Asthma is a chronic inflammatory disease that makes airways (bronchial tubes) particularly sensitive to irritants,  and this is characterized by breathing difficulties. Asthma cannot be cured,  but for most patients it can be controlled fairly well so that they have only infrequent and minimal symptoms and can live an active life.

If you have asthma, managing it should be an essential part of your life.   Controlling your asthma means staying away from things that bother your airways and taking all your medicine as directed by your physician.

When discussing diseases,   it is important to distinguish between triggers and causes.   A trigger is generally something that sets off an attack,  but which did not make you asthmatic in the first place.

“Triggers” or “trigger factors”  of asthma are used to describe the things which can cause an attack in someone who already has asthma.  But you hear these  terms used for the cat to which you are allergic,  or the dog,  or the pollen from trees or other plants,  or the mold on the wallpaper which causes your asthma–and even about household dust mites.   Instead of calling these reasons,  which is what they are,   people call them “triggers”.   They say that their dog or cat is triggering their asthma.

This is a bit similar to calling an on-coming car the trigger of an accident.

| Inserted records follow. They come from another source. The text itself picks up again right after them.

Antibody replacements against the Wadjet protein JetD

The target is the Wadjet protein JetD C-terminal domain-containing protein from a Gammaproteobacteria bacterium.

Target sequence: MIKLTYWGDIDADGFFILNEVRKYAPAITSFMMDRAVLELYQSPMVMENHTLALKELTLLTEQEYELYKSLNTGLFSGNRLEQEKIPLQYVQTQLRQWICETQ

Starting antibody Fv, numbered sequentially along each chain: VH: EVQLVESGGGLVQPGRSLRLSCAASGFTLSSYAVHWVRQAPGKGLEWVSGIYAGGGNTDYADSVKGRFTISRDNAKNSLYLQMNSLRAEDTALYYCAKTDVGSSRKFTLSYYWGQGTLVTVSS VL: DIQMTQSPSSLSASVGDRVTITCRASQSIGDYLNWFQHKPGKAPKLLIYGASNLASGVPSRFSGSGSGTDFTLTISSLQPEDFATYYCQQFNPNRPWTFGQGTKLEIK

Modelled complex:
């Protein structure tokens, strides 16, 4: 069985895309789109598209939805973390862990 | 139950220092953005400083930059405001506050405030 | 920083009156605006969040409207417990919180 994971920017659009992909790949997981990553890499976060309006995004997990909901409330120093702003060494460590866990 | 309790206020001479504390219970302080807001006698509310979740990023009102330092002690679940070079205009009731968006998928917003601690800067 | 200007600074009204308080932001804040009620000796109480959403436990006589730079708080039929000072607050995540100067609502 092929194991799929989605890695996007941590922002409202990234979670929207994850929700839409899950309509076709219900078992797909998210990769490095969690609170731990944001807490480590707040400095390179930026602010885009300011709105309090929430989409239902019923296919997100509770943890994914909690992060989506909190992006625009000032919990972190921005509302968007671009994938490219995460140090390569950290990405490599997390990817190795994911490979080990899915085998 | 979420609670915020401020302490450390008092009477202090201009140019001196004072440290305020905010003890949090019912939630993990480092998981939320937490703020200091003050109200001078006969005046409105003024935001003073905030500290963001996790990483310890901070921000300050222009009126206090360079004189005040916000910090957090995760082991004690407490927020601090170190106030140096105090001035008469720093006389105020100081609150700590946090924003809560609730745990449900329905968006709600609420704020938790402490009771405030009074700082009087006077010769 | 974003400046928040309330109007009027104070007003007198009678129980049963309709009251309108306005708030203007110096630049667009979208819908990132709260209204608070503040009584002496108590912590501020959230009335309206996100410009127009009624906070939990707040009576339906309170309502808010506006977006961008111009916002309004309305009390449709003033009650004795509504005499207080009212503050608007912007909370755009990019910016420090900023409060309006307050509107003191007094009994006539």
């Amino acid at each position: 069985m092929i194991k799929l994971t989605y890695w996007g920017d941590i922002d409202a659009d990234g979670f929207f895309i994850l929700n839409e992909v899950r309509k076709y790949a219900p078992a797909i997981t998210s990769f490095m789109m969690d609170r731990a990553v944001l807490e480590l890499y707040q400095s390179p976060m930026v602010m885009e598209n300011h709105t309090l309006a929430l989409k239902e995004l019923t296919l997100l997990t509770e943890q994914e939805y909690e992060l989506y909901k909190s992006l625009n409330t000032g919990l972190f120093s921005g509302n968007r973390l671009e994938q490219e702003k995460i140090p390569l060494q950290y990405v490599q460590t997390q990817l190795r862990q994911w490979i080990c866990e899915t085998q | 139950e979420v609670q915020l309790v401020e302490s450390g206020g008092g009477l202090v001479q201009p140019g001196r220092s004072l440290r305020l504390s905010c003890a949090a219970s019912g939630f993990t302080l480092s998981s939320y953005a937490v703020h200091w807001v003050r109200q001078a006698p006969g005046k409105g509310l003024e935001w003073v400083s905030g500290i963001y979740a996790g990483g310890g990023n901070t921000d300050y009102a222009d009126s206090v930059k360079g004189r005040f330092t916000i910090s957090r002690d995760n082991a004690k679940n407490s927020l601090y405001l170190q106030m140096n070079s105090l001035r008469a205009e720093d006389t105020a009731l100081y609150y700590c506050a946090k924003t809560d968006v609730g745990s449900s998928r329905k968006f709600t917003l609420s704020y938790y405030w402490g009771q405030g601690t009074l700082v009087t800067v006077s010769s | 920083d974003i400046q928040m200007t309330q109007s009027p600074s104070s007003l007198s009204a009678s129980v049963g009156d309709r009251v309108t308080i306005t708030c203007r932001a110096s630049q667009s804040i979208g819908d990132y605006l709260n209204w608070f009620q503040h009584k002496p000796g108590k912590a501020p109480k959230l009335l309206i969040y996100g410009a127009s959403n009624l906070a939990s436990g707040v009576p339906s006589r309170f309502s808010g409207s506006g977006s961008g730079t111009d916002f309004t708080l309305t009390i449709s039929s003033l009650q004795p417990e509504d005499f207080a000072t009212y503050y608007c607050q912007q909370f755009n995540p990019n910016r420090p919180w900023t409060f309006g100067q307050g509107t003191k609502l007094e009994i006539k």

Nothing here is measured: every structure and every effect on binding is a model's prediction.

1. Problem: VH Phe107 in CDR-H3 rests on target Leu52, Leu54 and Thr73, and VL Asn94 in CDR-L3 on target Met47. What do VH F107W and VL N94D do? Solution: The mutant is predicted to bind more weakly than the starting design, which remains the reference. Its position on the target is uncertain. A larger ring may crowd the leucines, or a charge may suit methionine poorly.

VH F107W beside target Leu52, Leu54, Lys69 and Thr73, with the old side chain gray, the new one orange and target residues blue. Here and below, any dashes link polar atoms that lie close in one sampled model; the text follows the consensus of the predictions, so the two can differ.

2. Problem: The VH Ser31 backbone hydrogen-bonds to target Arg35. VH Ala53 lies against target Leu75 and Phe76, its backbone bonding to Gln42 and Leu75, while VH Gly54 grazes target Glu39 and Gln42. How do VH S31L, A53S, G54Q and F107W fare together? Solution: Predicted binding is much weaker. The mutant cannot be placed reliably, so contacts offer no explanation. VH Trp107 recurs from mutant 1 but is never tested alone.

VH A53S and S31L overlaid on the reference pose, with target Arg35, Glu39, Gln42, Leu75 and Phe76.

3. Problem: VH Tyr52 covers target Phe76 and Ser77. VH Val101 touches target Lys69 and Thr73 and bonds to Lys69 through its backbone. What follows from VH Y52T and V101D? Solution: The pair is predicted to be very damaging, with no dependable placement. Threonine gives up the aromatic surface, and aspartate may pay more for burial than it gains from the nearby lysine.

Read how this person cured his asthma the natural way

Demoting causes,  by calling them triggers,  makes people think that the causes are not so crucial,  and that maybe they should simply keep using their inhalers instead of making efforts to root out the cause of their asthma and remove these from their environment.

A cause is something  without which  an effect (such as asthma)  will not happen.  Therefore,  a cause is something without which you would not be asthmatic.   However, there may be more than one reason for an asthma attack.

We usually think of a trigger as something small that causes something big to happen suddenly.  A trigger is one form of cause.  But the implication is that the vital causes have to be there already if the trigger is to work,  and that the trigger is not important.   It is the cause which is essential.

For instance,  if you don’t have asthmatic lungs,  or your asthma is under control,  a cold virus won’t give you any symptoms of asthma.

In this sense,  it is fair to say the cold acts as a “trigger factor”.  Nevertheless, if you stopped catching colds, this would not stop you having asthma,  so in that sense it cannot be called the true cause of the disease.

But if you have an attack whenever you go near cats, and you know that cats have been the cause in the past, then a cat now can trigger an attack.   In other words,  a cat  can be a cause of asthma and also the trigger of an attack.

Concentrating only on the triggers of the attacks misses the really crucial point that contact with cats was a cause of the asthma in the first place.

Obviously,   an asthma sufferer will want to avoid both the triggers and causes of asthma, but the causes are more serious.   Without the reasons,  the triggers could do absolutely no harm.